## [WHAT IS REQUIRED]
Copy out every line of the records in which "thioesterase" can be found.

═════ GIVEN RECORDS ═════

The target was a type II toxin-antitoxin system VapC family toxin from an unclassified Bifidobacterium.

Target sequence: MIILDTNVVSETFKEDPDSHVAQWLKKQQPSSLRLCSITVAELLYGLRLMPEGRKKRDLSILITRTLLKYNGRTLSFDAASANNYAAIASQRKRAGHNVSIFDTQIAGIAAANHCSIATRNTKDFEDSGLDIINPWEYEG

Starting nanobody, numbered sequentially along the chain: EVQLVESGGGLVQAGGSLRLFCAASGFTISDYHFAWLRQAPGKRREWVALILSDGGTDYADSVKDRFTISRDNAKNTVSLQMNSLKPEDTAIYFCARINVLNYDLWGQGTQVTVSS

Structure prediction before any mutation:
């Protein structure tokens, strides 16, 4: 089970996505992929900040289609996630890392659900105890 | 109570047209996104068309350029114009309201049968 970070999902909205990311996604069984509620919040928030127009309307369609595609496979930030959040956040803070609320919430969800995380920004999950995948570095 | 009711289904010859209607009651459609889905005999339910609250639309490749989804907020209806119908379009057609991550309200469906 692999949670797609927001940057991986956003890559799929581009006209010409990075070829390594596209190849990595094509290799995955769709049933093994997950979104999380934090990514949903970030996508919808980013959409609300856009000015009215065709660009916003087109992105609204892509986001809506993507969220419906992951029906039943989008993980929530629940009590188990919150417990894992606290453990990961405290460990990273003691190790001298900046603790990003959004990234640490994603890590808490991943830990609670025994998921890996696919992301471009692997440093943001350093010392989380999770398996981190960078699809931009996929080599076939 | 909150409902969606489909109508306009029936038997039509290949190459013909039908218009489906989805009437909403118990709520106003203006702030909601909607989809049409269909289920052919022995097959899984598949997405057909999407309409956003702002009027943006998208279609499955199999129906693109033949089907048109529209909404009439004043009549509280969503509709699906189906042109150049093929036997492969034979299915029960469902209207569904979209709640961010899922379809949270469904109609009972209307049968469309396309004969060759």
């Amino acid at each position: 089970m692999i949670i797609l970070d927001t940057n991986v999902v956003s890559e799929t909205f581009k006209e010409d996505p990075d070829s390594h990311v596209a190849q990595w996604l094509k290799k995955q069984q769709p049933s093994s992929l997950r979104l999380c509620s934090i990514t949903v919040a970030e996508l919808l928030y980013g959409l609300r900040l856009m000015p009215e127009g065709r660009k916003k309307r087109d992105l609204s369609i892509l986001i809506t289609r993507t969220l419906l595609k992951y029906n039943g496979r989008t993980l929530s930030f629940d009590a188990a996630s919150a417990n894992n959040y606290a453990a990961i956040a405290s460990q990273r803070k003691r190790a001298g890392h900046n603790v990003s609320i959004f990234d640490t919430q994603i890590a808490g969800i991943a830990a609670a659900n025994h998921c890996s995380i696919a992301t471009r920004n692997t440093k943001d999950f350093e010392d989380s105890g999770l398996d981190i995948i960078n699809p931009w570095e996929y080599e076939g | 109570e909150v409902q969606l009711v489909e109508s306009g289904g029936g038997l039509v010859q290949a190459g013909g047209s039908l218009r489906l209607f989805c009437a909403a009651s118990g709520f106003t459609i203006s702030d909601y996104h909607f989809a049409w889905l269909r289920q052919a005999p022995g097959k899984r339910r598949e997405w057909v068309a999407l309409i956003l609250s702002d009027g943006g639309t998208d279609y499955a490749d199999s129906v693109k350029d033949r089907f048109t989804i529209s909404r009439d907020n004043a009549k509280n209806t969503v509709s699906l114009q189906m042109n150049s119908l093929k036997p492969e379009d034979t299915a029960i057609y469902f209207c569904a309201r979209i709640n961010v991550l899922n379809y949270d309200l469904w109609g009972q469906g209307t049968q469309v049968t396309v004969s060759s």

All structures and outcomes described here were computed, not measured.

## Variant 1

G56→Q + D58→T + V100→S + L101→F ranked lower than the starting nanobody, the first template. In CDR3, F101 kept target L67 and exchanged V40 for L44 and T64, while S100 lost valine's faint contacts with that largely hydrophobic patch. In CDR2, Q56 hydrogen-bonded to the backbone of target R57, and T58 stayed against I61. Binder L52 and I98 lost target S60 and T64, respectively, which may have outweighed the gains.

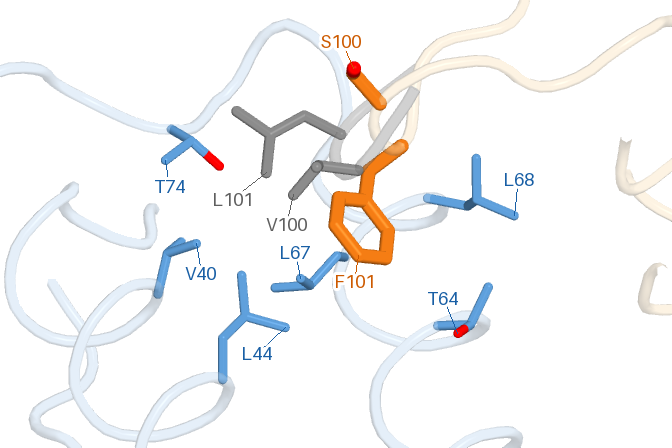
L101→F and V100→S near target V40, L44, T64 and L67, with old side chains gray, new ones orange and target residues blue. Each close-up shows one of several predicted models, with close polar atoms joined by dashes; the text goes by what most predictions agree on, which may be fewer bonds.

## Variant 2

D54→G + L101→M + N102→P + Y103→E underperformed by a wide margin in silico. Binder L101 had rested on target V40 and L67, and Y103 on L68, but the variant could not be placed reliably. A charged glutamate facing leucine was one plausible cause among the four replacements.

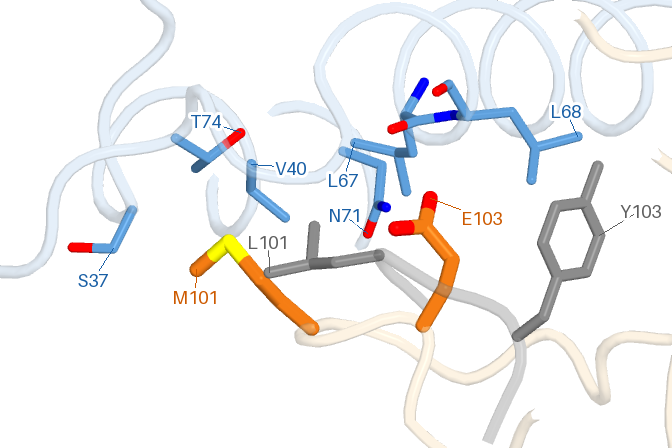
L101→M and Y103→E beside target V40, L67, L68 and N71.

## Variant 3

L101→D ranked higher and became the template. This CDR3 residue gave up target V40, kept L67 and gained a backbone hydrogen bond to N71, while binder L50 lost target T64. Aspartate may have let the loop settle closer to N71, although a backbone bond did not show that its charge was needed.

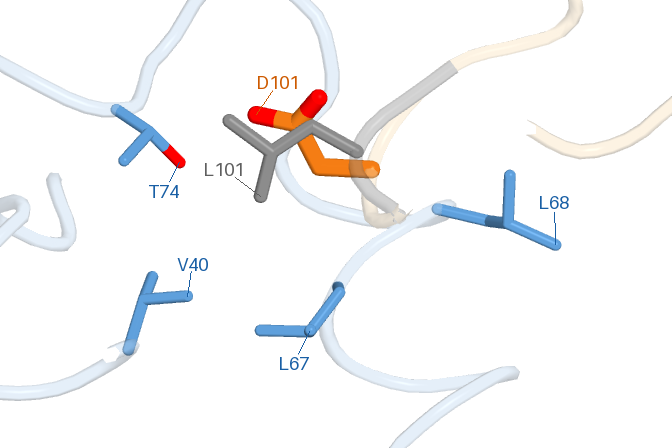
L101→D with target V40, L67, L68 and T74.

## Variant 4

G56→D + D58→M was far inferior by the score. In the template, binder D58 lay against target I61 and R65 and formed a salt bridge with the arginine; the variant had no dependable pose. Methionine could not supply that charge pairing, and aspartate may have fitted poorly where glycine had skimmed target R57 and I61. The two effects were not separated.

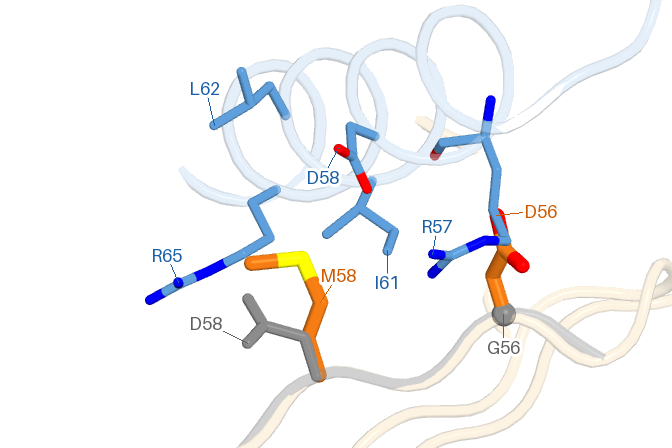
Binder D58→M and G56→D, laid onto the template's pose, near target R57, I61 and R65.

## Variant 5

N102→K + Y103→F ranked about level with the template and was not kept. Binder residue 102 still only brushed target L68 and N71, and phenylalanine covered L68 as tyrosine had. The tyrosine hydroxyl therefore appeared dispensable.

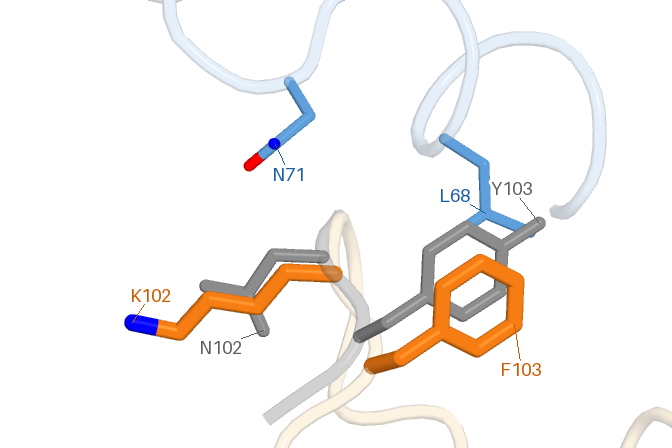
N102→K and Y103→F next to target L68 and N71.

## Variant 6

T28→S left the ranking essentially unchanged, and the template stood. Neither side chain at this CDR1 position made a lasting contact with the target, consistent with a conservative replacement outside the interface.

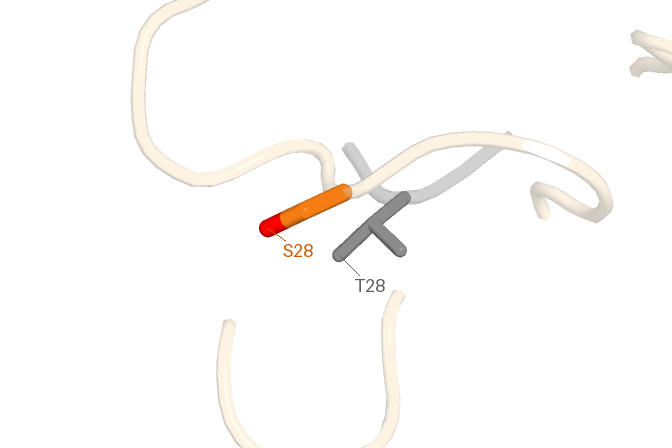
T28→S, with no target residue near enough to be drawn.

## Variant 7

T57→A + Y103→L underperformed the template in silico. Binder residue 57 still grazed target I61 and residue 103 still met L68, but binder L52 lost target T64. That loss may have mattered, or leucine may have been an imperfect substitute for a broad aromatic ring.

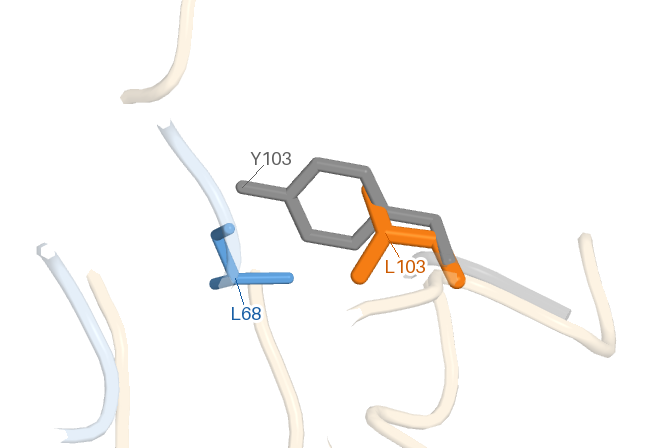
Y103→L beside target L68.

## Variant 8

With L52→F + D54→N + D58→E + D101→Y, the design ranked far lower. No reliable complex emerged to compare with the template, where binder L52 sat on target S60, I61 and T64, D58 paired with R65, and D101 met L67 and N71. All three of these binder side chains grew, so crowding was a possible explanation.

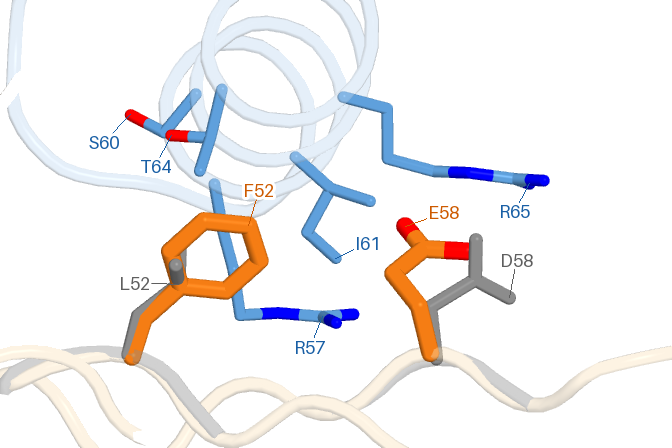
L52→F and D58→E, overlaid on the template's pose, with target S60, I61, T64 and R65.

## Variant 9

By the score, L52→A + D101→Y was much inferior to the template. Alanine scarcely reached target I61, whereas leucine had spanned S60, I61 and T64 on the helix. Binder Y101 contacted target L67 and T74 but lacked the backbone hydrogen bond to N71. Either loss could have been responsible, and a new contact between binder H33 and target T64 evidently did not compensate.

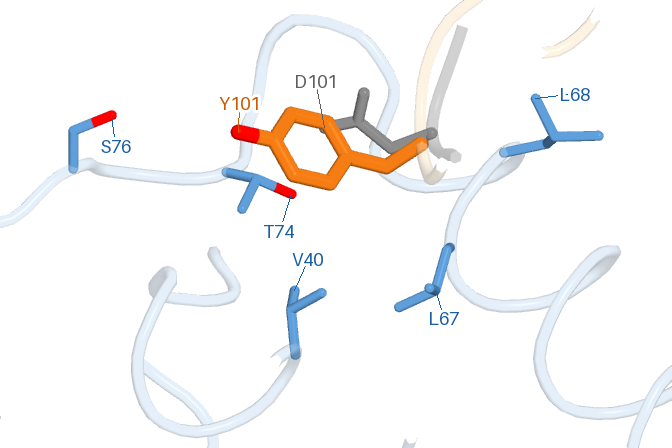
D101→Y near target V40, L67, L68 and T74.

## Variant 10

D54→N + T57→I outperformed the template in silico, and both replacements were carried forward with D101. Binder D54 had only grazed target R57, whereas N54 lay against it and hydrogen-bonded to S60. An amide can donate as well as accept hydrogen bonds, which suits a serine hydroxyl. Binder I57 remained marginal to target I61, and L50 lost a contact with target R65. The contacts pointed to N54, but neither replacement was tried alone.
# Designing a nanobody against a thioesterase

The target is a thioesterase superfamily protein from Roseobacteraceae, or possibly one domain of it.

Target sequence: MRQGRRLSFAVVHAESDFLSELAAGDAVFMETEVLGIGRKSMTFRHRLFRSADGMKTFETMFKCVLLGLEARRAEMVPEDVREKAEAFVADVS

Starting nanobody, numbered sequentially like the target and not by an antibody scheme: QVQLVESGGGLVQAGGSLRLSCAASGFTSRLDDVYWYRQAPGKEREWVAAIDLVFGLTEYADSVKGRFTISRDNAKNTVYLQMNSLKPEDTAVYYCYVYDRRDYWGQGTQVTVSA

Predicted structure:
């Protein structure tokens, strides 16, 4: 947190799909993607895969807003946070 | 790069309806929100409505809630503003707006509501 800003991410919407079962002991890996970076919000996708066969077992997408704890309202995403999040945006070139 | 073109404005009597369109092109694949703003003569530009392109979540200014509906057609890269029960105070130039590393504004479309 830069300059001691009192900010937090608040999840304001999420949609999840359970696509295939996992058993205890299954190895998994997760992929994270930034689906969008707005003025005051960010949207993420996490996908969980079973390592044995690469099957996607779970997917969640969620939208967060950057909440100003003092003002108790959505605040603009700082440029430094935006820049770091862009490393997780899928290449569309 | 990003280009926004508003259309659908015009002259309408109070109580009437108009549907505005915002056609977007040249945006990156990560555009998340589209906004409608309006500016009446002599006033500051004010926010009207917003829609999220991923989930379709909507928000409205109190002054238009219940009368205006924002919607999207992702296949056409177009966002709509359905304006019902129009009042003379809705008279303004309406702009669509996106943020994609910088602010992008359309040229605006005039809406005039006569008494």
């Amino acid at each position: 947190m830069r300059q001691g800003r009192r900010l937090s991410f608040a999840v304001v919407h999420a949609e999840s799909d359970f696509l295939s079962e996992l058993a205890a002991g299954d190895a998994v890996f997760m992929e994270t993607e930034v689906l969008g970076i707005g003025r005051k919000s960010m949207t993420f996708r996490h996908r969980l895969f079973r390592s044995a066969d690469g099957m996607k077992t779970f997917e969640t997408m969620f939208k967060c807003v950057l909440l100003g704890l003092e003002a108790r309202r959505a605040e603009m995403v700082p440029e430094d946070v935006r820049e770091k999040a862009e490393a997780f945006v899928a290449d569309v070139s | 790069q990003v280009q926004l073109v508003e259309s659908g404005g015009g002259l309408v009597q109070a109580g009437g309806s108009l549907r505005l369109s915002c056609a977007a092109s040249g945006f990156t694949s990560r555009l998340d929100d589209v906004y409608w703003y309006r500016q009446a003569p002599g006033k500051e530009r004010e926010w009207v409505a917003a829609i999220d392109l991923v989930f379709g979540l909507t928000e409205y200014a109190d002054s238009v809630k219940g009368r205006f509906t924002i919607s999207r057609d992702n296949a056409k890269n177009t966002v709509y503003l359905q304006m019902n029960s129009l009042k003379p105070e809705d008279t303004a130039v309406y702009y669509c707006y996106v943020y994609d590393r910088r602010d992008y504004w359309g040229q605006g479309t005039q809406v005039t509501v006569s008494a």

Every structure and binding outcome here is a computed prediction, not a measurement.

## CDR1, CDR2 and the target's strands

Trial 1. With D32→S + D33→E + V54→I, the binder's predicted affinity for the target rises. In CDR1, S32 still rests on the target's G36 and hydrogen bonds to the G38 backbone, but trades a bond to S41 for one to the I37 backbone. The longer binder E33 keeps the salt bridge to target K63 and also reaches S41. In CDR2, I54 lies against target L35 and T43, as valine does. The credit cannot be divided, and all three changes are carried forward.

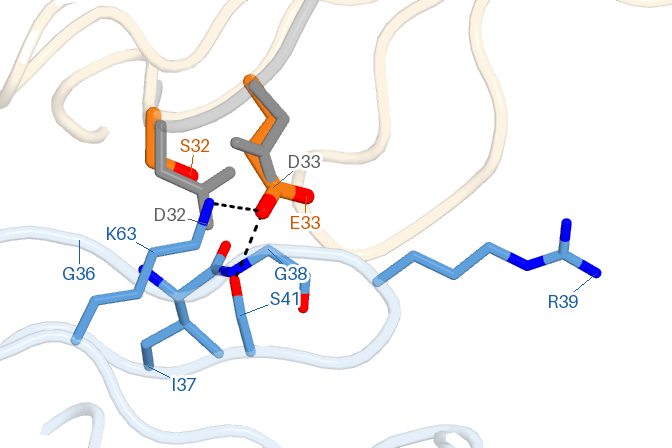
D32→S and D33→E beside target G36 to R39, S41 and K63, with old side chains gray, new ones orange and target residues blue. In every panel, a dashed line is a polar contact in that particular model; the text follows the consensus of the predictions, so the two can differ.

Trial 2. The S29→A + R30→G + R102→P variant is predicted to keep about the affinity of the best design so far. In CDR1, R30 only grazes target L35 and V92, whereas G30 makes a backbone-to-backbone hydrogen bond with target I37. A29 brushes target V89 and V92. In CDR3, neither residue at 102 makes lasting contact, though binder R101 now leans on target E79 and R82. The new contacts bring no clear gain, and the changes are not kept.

═════

## [SOLUTION TO THIS TASK]
# Designing a nanobody against a thioesterase
The target is a thioesterase superfamily protein from Roseobacteraceae, or possibly one domain of it.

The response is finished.